Charles Moore looks at the BBC this week, and finds all manner of interesting things, some of which I and others already knew. It is worth going through the whole piece. The most striking conclusions, inescapable though they are (in more than one senses of the word), are that (a) the Beeb has, in effect, trapped itself into reporting only what suits its people's own outlooks, and (b) employing only like-minded people.

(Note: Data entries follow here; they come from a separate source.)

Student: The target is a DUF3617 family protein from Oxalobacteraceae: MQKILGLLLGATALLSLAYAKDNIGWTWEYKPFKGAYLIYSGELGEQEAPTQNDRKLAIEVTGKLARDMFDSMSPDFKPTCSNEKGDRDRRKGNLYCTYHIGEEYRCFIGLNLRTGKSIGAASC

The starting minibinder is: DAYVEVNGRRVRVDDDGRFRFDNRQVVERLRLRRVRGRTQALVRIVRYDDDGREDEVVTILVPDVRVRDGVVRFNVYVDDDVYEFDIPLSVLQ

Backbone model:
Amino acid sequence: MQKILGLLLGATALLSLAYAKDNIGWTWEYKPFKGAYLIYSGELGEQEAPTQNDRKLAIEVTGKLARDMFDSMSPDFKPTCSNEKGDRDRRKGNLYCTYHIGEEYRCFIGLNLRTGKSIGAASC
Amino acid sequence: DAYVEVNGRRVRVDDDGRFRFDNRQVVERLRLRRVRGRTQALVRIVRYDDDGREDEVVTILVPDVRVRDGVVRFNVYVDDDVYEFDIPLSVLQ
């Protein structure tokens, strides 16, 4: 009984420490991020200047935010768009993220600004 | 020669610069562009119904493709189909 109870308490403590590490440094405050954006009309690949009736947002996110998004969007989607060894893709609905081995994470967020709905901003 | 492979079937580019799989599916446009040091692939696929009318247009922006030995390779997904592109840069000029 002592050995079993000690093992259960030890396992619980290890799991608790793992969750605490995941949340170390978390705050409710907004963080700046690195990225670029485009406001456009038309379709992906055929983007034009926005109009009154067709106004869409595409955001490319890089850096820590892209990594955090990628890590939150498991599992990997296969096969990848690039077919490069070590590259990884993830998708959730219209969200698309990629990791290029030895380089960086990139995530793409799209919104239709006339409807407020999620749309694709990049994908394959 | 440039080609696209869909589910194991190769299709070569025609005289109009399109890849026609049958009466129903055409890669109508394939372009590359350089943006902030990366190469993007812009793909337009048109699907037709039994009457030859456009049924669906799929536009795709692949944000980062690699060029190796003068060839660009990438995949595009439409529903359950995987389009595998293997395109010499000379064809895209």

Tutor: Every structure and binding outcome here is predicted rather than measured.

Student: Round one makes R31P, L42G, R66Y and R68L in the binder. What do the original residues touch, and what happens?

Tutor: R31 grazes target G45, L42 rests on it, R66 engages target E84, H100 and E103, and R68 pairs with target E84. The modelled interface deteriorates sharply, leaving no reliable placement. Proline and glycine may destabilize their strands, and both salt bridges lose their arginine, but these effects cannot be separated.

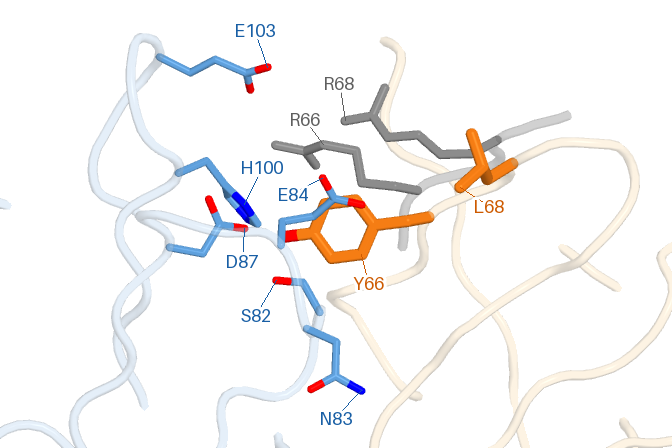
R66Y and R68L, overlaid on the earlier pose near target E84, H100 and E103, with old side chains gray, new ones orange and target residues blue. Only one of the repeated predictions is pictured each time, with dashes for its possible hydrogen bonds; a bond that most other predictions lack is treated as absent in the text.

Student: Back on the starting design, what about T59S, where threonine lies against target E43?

This seems to be irreconcilable, no matter what anyone tries to do, so almost certainly cannot be solved in any way that leaves the BBC essentially intact. As a number of commenters and observers have been saying for years, it has to be broken up and sold off as a commercial enterprise that will in future need to compete directly in the marketplace, not hold a privileged position outside and above the real marketplace. The licence fee (in reality an anachronistic stealth tax) must then go as well, and rightly so!


Medway Maritime Hospital

Our local hospital – the one where I was taken when I had my 'incident' a couple of years ago – is one of the fourteen that were looked at specifically in the recent inquiry, and of which eleven have now been placed in so-called 'specisl measures'. Whether or not the media were right to latch onto the 'excess mortality rates' as the single big factor is challenged by FullFact, with some justification, though it shouldn't be dismissed as a measure, having considerably validity nonetheless.

The Keogh report contains a number of colour-coded tables to show the level of quality at each of those hospitals in various areas and a range of aspects of each. It has to be said that the Medway came out not all that badly overall, but a moderate number of areas needing attention did get highlighted.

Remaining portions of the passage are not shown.